Exercise brief
Output the data unchanged and complete, minus the images.

*** Data for analysis ***

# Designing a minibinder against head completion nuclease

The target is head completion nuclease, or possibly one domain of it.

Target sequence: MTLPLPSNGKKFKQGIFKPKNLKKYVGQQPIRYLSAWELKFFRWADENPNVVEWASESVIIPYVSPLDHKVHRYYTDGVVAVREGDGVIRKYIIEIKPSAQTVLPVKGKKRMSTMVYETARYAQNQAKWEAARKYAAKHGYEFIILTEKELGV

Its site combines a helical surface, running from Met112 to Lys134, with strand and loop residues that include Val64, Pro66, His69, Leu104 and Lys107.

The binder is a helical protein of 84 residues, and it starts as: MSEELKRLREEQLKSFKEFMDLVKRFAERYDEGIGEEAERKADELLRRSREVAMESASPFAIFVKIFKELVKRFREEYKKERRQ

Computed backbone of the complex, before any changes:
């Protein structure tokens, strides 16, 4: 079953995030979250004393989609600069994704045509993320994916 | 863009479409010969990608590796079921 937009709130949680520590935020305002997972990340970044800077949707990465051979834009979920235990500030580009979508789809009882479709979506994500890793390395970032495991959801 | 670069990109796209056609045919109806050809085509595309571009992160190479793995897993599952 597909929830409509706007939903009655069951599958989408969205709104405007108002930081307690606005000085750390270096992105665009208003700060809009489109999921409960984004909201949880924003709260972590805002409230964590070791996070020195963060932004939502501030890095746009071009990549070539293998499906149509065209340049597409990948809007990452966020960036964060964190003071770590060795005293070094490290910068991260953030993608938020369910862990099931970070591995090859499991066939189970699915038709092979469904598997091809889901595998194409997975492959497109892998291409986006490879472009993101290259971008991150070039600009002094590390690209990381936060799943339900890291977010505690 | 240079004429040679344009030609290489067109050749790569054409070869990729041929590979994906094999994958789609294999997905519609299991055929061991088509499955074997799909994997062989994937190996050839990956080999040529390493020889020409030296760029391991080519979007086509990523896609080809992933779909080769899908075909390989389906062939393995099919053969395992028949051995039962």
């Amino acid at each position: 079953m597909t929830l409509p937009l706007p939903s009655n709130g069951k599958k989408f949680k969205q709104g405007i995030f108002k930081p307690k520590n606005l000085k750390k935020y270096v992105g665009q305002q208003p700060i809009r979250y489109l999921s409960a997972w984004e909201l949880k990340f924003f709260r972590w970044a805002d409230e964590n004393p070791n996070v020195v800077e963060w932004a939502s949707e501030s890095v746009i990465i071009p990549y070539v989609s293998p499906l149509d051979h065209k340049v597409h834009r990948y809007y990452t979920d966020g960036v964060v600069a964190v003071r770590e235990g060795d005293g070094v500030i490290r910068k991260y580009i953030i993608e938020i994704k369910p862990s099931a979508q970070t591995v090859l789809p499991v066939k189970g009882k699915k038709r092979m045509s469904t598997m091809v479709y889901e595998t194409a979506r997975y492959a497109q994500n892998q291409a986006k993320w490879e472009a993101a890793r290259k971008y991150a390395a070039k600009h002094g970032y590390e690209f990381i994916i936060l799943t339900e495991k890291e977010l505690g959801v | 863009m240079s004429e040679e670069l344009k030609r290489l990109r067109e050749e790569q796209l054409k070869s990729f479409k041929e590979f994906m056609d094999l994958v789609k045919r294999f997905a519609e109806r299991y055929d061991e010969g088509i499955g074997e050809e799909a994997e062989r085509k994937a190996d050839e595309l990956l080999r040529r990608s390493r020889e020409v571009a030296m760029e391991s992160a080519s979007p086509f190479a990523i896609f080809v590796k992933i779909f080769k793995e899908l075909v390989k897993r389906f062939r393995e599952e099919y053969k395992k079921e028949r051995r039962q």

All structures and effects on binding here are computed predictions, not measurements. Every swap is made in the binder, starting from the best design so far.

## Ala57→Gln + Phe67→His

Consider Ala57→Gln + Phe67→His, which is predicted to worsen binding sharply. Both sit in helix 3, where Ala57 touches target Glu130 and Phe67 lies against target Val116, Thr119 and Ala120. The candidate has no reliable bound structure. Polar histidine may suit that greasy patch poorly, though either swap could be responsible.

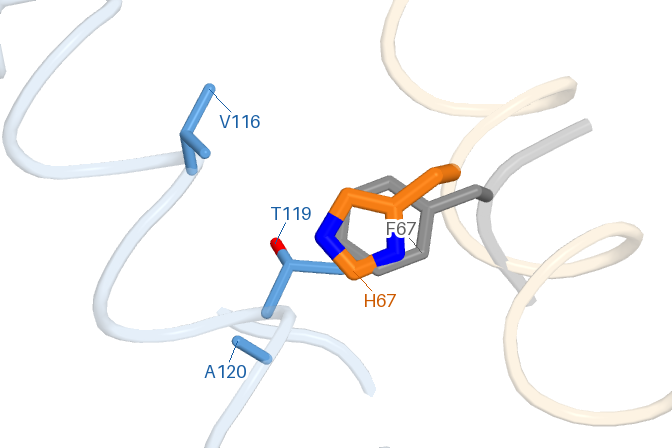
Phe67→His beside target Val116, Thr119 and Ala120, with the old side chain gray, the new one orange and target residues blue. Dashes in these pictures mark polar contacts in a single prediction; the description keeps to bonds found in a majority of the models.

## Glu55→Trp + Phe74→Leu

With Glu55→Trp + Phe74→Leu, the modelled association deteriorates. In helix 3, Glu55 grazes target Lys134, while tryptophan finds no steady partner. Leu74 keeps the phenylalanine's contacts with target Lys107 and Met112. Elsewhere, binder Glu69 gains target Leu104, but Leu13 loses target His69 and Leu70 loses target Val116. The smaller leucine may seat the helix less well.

*** End of Data for analysis ***

Task result
# Designing a minibinder against head completion nuclease

The target is head completion nuclease, or possibly one domain of it.

Target sequence: MTLPLPSNGKKFKQGIFKPKNLKKYVGQQPIRYLSAWELKFFRWADENPNVVEWASESVIIPYVSPLDHKVHRYYTDGVVAVREGDGVIRKYIIEIKPSAQTVLPVKGKKRMSTMVYETARYAQNQAKWEAARKYAAKHGYEFIILTEKELGV

Its site combines a helical surface, running from Met112 to Lys134, with strand and loop residues that include Val64, Pro66, His69, Leu104 and Lys107.

The binder is a helical protein of 84 residues, and it starts as: MSEELKRLREEQLKSFKEFMDLVKRFAERYDEGIGEEAERKADELLRRSREVAMESASPFAIFVKIFKELVKRFREEYKKERRQ

Computed backbone of the complex, before any changes:
């Protein structure tokens, strides 16, 4: 079953995030979250004393989609600069994704045509993320994916 | 863009479409010969990608590796079921 937009709130949680520590935020305002997972990340970044800077949707990465051979834009979920235990500030580009979508789809009882479709979506994500890793390395970032495991959801 | 670069990109796209056609045919109806050809085509595309571009992160190479793995897993599952 597909929830409509706007939903009655069951599958989408969205709104405007108002930081307690606005000085750390270096992105665009208003700060809009489109999921409960984004909201949880924003709260972590805002409230964590070791996070020195963060932004939502501030890095746009071009990549070539293998499906149509065209340049597409990948809007990452966020960036964060964190003071770590060795005293070094490290910068991260953030993608938020369910862990099931970070591995090859499991066939189970699915038709092979469904598997091809889901595998194409997975492959497109892998291409986006490879472009993101290259971008991150070039600009002094590390690209990381936060799943339900890291977010505690 | 240079004429040679344009030609290489067109050749790569054409070869990729041929590979994906094999994958789609294999997905519609299991055929061991088509499955074997799909994997062989994937190996050839990956080999040529390493020889020409030296760029391991080519979007086509990523896609080809992933779909080769899908075909390989389906062939393995099919053969395992028949051995039962």
């Amino acid at each position: 079953m597909t929830l409509p937009l706007p939903s009655n709130g069951k599958k989408f949680k969205q709104g405007i995030f108002k930081p307690k520590n606005l000085k750390k935020y270096v992105g665009q305002q208003p700060i809009r979250y489109l999921s409960a997972w984004e909201l949880k990340f924003f709260r972590w970044a805002d409230e964590n004393p070791n996070v020195v800077e963060w932004a939502s949707e501030s890095v746009i990465i071009p990549y070539v989609s293998p499906l149509d051979h065209k340049v597409h834009r990948y809007y990452t979920d966020g960036v964060v600069a964190v003071r770590e235990g060795d005293g070094v500030i490290r910068k991260y580009i953030i993608e938020i994704k369910p862990s099931a979508q970070t591995v090859l789809p499991v066939k189970g009882k699915k038709r092979m045509s469904t598997m091809v479709y889901e595998t194409a979506r997975y492959a497109q994500n892998q291409a986006k993320w490879e472009a993101a890793r290259k971008y991150a390395a070039k600009h002094g970032y590390e690209f990381i994916i936060l799943t339900e495991k890291e977010l505690g959801v | 863009m240079s004429e040679e670069l344009k030609r290489l990109r067109e050749e790569q796209l054409k070869s990729f479409k041929e590979f994906m056609d094999l994958v789609k045919r294999f997905a519609e109806r299991y055929d061991e010969g088509i499955g074997e050809e799909a994997e062989r085509k994937a190996d050839e595309l990956l080999r040529r990608s390493r020889e020409v571009a030296m760029e391991s992160a080519s979007p086509f190479a990523i896609f080809v590796k992933i779909f080769k793995e899908l075909v390989k897993r389906f062939r393995e599952e099919y053969k395992k079921e028949r051995r039962q």

All structures and effects on binding here are computed predictions, not measurements. Every swap is made in the binder, starting from the best design so far.

## Ala57→Gln + Phe67→His

Consider Ala57→Gln + Phe67→His, which is predicted to worsen binding sharply. Both sit in helix 3, where Ala57 touches target Glu130 and Phe67 lies against target Val116, Thr119 and Ala120. The candidate has no reliable bound structure. Polar histidine may suit that greasy patch poorly, though either swap could be responsible.

Phe67→His beside target Val116, Thr119 and Ala120, with the old side chain gray, the new one orange and target residues blue. Dashes in these pictures mark polar contacts in a single prediction; the description keeps to bonds found in a majority of the models.

## Glu55→Trp + Phe74→Leu

With Glu55→Trp + Phe74→Leu, the modelled association deteriorates. In helix 3, Glu55 grazes target Lys134, while tryptophan finds no steady partner. Leu74 keeps the phenylalanine's contacts with target Lys107 and Met112. Elsewhere, binder Glu69 gains target Leu104, but Leu13 loses target His69 and Leu70 loses target Val116. The smaller leucine may seat the helix less well.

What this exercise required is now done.